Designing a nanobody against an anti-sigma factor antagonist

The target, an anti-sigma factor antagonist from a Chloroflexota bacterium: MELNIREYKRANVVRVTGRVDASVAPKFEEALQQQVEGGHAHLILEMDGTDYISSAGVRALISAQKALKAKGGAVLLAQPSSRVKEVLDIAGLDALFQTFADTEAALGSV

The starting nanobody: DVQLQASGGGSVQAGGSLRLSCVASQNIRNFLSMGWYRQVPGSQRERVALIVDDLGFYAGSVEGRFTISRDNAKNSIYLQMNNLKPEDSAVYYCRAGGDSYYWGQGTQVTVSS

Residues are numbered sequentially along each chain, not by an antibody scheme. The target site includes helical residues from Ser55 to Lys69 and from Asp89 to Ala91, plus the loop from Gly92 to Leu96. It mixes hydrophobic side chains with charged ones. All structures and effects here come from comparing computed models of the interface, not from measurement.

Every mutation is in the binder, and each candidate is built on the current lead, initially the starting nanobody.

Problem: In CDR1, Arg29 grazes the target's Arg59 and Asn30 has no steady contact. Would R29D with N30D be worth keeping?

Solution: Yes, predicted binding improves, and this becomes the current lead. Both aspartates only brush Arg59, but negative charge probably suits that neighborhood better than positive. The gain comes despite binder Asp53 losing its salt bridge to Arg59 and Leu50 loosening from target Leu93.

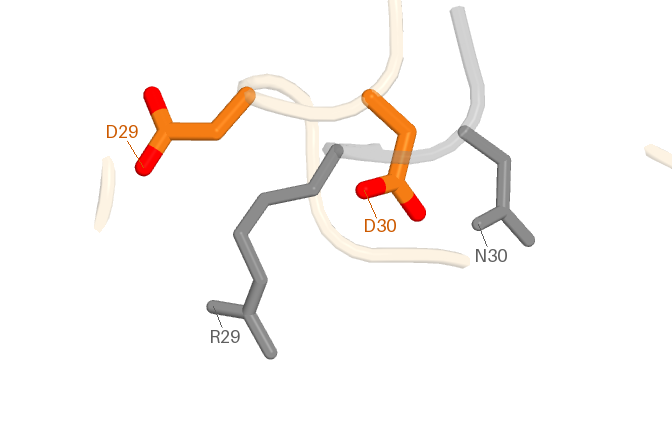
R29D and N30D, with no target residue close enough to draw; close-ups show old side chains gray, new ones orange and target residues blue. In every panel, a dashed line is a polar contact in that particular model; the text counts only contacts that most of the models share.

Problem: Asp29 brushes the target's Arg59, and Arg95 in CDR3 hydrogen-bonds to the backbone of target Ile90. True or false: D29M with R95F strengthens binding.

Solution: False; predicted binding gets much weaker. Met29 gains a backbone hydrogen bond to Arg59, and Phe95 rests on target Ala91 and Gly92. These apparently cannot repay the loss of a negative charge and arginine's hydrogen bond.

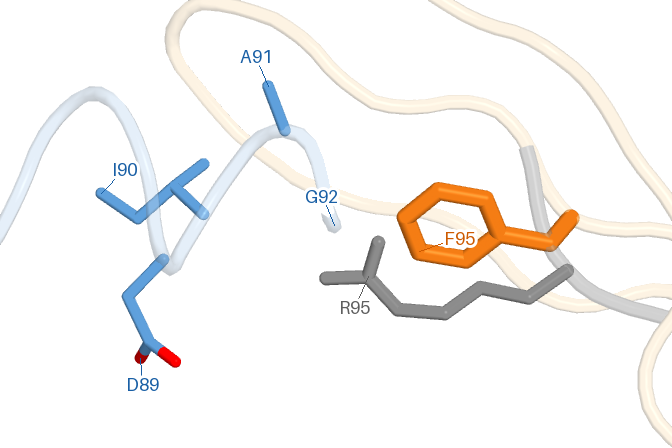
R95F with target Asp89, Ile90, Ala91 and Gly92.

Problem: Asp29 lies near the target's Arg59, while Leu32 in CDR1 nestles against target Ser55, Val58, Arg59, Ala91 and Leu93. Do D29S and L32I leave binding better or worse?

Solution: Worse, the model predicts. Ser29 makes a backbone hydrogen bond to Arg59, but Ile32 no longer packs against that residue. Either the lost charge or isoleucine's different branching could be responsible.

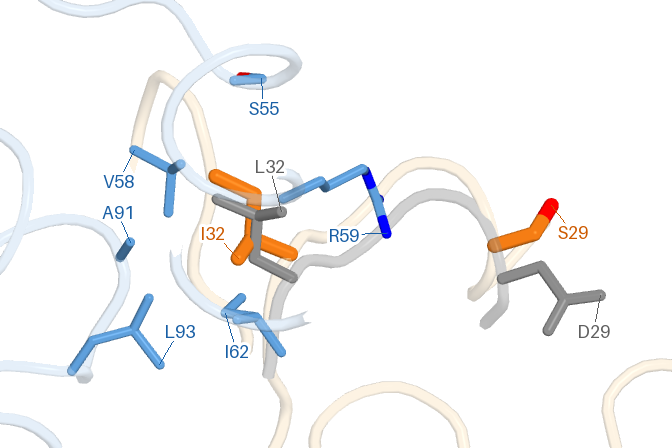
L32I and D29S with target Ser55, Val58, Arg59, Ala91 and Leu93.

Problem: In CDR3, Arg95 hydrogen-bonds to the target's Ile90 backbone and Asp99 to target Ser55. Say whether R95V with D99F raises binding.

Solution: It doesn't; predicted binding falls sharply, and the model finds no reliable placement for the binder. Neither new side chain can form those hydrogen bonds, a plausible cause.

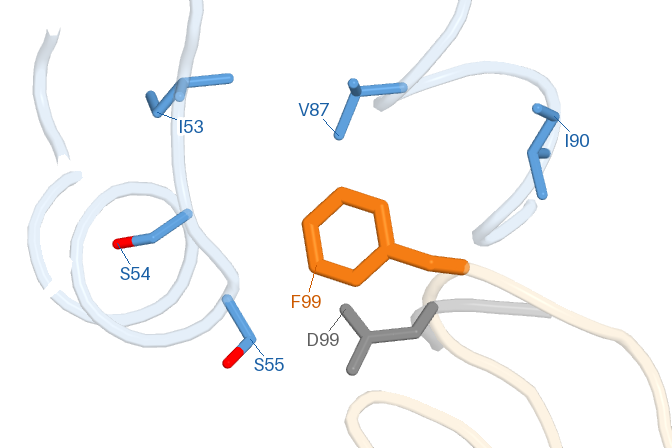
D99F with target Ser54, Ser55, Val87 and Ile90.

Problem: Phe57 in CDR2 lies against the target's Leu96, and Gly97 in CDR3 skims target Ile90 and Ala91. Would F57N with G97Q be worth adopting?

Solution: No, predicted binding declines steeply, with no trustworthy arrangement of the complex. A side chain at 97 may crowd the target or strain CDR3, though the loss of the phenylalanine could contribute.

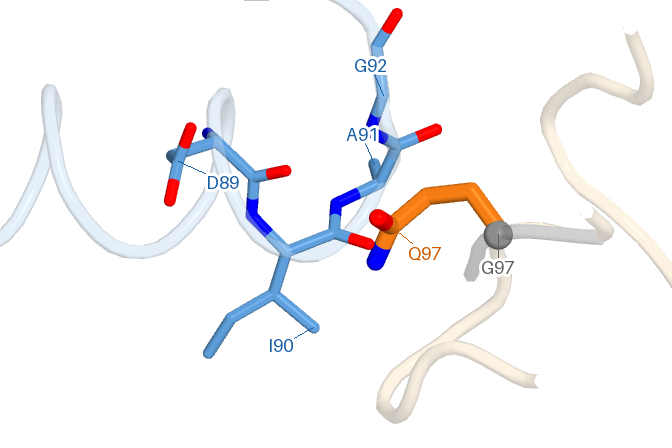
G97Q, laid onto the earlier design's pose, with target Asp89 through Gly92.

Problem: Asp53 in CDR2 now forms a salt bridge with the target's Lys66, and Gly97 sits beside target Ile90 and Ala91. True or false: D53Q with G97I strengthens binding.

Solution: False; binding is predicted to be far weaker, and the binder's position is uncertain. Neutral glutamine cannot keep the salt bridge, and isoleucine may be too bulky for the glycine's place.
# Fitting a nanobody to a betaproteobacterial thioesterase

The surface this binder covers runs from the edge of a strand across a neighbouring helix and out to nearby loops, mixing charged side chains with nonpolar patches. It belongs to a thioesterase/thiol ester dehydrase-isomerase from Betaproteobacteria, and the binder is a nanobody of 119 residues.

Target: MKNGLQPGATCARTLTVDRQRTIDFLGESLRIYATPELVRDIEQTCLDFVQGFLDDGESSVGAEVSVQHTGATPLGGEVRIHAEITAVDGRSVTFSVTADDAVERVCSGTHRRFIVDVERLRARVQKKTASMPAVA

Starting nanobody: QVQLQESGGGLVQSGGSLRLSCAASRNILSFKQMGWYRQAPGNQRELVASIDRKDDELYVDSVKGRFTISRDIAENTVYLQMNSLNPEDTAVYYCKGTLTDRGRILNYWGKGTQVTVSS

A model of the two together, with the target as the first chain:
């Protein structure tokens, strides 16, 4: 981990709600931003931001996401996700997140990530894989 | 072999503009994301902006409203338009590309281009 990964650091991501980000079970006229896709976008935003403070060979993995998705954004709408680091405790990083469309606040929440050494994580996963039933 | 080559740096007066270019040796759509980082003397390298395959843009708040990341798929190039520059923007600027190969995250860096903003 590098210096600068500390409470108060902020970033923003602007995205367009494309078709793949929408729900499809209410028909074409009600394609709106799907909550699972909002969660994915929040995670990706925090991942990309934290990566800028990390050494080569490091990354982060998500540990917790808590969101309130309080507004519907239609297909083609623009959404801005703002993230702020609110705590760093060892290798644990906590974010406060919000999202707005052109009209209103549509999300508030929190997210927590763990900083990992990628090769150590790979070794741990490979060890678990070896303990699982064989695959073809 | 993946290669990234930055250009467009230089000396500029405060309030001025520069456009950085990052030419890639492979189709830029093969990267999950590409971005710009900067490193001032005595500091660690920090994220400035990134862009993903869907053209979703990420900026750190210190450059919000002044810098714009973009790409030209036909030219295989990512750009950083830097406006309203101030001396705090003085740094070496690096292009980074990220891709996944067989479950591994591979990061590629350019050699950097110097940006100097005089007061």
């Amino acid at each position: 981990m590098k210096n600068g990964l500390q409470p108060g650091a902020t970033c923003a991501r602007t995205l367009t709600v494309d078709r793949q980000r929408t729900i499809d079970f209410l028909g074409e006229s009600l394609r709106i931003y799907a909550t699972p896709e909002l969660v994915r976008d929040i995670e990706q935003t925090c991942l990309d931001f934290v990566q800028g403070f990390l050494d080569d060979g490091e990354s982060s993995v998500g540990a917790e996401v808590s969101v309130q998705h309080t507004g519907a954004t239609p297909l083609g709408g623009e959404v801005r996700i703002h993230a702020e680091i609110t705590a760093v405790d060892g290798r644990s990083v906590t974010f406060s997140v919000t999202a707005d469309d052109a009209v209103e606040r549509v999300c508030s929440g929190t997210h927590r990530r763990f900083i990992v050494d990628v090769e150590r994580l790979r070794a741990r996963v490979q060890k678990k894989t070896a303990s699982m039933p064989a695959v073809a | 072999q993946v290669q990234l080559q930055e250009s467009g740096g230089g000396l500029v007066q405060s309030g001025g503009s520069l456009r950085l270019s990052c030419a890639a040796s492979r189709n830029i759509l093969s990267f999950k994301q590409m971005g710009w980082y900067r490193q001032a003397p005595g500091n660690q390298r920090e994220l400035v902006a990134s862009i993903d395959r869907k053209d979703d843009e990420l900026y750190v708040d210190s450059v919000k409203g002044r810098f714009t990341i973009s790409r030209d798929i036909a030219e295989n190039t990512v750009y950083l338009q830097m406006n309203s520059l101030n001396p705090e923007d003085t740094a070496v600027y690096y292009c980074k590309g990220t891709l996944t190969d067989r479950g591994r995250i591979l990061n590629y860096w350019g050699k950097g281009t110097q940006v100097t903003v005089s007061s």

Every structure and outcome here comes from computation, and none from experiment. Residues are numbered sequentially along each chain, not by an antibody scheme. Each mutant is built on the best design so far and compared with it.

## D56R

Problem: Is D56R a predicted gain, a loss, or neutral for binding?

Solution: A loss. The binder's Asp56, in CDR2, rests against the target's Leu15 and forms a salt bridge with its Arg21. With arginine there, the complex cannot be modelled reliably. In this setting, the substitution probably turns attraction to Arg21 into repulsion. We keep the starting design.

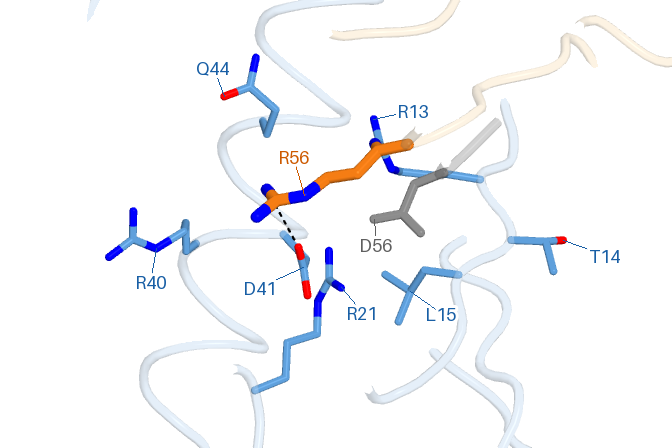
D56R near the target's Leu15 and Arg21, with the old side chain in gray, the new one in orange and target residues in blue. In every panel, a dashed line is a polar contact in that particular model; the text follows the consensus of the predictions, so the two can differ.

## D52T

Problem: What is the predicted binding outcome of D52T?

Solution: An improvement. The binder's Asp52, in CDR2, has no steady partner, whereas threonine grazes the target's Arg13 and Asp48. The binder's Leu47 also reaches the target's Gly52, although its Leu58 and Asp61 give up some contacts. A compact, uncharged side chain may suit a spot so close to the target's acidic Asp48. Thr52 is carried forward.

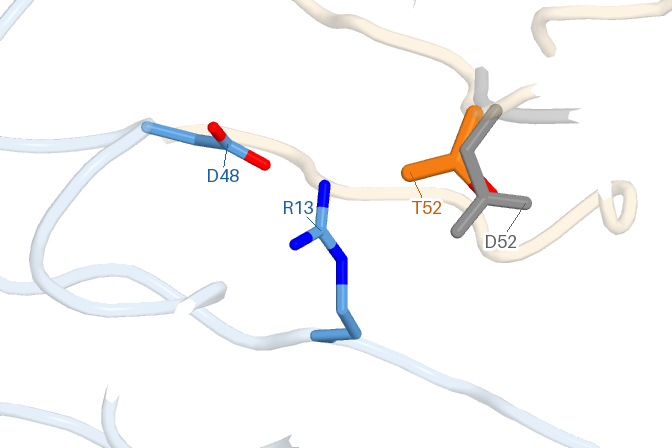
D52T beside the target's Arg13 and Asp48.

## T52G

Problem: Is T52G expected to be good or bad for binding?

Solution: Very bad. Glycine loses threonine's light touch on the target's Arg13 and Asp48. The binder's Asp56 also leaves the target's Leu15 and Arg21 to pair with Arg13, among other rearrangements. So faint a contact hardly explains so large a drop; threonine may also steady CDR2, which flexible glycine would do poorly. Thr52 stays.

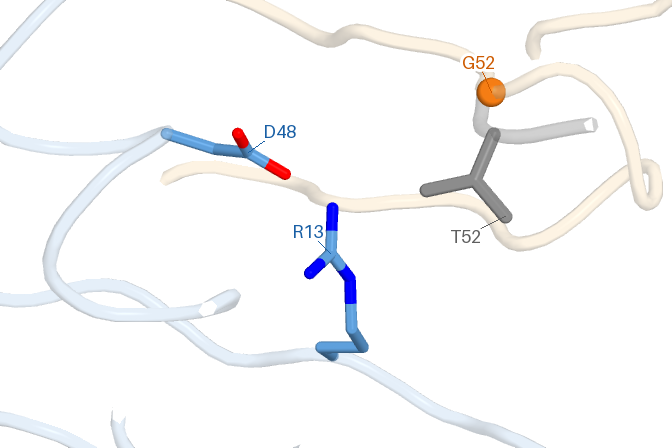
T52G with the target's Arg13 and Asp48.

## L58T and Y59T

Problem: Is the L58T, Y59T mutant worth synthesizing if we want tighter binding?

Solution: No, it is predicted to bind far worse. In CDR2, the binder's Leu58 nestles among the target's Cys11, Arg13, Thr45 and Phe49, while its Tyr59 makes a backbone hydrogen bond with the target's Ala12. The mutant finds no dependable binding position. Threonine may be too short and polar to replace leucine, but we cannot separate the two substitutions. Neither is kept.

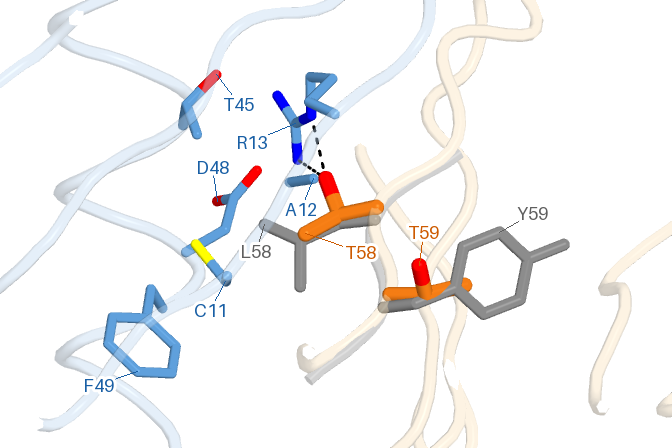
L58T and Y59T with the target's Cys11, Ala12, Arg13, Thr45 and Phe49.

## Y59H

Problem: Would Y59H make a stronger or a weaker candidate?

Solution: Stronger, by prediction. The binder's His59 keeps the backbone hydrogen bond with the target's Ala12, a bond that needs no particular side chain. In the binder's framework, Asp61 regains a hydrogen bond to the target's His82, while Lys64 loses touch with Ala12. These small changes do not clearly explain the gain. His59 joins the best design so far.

**Exercise description**
Please give the number of lines above that hold the word "factor", and only that number.

**Result of the exercise**
2